2. Technology Review – As chip makers aggressively scale down integrated circuits to provide ever more computing power, much of the focus has been on improving transistors. But performance has also been limited by the copper wiring that shuttles information around the chips.

Today, at the Semicon West conference in San Francisco, semiconductor equipment maker Applied Materials announced a tool that it says solves a part of this problem by making chip wires that have fewer errors. Industry watchers say the new technology may stave off expensive manufacturing problems in the short term.

The company says its new copper-deposition machine, called Endura Amber, can make copper interconnects smaller than 10 nanometers without impacting yield. Like previous machines, it uses a process called ionized physical vapor deposition to coat the chip with a layer of copper. What’s new is that the machine then heats up the chip so that the copper will flow into the hole, reducing the likelihood of defects. Carrying out the deposition and heating steps in the same chamber is not trivial and was something engineers at the company originally considered a “cockamamie idea,” says Kevin Moraes, who manages Applied Materials’ metal deposition products.

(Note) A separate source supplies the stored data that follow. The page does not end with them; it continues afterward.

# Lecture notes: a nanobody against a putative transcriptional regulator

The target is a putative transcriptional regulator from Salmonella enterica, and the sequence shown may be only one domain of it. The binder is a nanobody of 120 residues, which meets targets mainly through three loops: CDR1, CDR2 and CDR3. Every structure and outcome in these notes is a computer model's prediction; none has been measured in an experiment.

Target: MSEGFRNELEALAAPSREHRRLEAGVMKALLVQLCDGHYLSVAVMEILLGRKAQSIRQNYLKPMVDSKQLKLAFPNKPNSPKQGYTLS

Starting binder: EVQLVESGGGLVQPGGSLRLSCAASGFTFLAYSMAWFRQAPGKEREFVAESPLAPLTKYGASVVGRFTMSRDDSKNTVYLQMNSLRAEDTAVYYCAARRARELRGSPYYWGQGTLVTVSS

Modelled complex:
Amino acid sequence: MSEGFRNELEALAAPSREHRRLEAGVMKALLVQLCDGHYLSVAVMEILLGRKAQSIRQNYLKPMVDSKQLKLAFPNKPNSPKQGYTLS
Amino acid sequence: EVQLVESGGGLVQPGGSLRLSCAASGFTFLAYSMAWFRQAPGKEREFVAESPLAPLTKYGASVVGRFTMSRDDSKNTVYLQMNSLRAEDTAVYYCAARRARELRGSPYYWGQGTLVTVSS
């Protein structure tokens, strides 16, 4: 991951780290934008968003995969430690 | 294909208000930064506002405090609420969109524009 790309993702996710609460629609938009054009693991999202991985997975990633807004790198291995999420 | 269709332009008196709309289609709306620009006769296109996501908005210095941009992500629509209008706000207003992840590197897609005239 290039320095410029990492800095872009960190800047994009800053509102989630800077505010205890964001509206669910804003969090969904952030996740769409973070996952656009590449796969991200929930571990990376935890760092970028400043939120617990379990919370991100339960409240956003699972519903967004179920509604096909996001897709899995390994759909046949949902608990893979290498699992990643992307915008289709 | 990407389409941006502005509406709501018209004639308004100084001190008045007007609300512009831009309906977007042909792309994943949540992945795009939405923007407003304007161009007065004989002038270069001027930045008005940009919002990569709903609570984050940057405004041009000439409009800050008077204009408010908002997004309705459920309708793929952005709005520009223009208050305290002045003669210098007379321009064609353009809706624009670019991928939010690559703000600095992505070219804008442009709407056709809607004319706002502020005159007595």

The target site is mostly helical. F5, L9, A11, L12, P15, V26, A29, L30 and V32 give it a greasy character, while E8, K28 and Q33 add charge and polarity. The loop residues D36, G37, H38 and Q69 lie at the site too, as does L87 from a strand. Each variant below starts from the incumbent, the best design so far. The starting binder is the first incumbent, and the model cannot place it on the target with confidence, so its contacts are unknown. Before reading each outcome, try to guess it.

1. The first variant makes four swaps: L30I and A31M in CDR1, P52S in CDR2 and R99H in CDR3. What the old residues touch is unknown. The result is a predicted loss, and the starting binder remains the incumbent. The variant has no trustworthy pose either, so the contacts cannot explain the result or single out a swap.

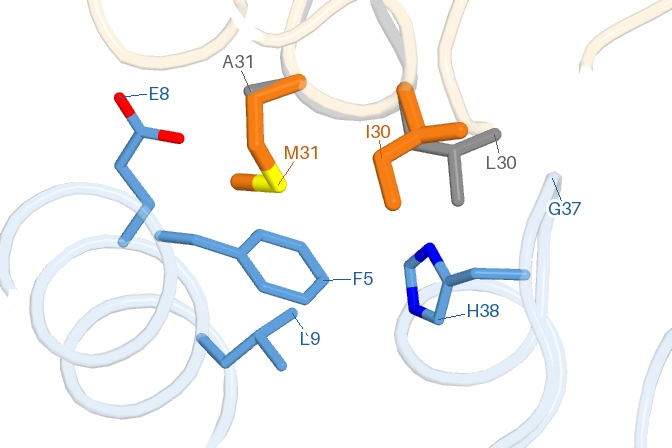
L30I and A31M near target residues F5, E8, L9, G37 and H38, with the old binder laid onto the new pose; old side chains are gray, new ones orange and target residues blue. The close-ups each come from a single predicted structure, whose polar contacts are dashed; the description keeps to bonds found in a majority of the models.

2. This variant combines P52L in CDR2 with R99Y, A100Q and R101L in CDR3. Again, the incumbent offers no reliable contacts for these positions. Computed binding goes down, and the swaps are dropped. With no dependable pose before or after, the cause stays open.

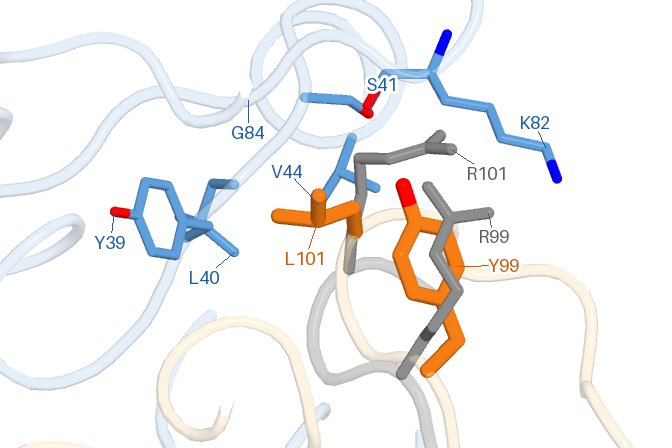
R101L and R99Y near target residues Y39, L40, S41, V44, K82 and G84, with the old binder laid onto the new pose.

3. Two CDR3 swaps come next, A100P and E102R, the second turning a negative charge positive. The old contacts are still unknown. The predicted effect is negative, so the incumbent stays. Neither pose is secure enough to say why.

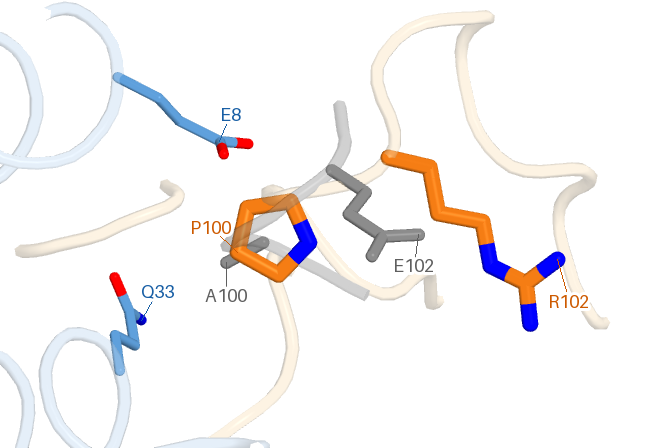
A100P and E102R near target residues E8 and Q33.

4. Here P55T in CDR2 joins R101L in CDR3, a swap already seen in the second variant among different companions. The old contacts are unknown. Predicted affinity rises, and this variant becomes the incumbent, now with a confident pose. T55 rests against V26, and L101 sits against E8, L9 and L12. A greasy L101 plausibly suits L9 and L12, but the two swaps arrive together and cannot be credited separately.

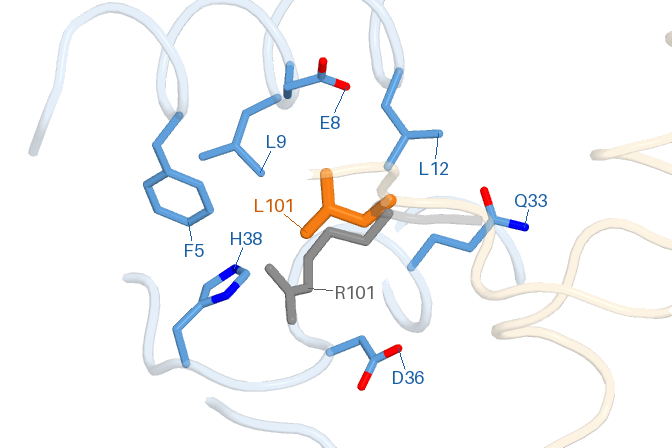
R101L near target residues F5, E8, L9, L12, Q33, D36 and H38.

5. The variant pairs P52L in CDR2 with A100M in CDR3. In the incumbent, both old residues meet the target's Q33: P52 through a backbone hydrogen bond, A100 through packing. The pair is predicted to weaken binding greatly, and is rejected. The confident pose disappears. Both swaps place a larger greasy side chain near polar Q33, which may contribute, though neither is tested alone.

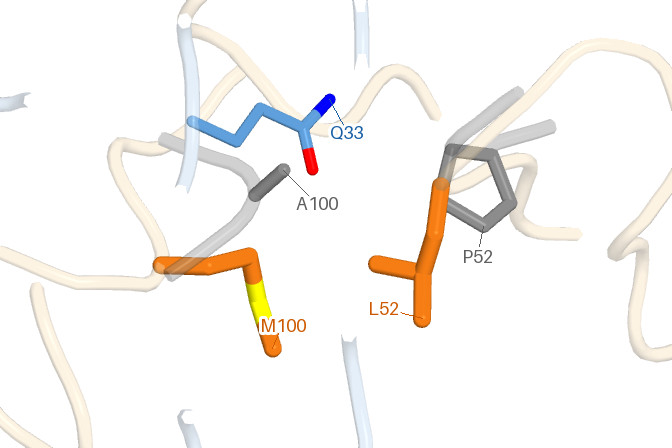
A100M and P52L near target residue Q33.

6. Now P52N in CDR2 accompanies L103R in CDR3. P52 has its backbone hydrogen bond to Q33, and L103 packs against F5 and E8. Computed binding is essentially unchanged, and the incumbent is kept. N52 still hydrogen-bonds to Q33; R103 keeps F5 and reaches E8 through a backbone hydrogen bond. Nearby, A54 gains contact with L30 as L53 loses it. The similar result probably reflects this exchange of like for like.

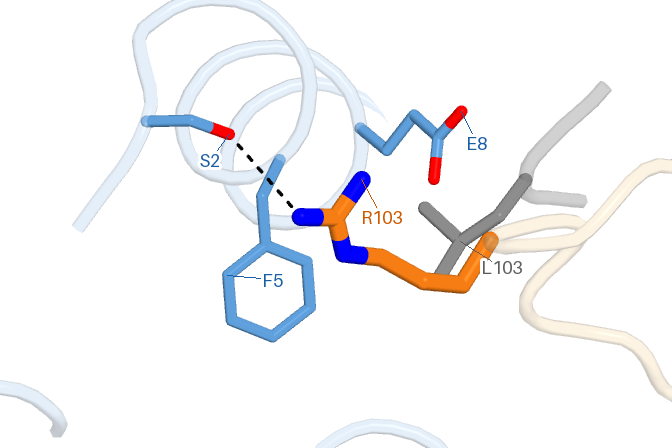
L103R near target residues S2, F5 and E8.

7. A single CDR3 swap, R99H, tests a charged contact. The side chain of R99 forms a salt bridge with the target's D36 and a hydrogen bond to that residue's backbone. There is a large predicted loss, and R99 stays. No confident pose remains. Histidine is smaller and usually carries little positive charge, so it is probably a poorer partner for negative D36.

This cockamamie idea could help manufacturers use existing chip-making infrastructure for the next generation of chips. But it won’t solve the bigger problem: the fact that smaller copper wires cause major performance problems.

The solution that would cause the least disruption to chip-making infrastructure would be to find another metal that remains conductive even when made into very thin wires, and which doesn’t heat up as much as copper, says Jonathan Candelaria, director of interconnect sciences at the Semiconductor Research Corporation. Researchers are looking at various alloys, tungsten, or the possibility of returning to aluminum, the interconnect material of choice until about 20 years ago.

For a while, researchers put great hope in new carbon nanomaterials, including graphene. Part of the problem with copper is that electrons scatter off imperfections in the material. Nanotubes and graphene, by contrast, provide smooth sailing for electrons. But researchers are still learning how to work with these materials. So Geer is trying to develop new ways of structuring conventional metals so that, like nanotubes and graphene, they conduct without scattering.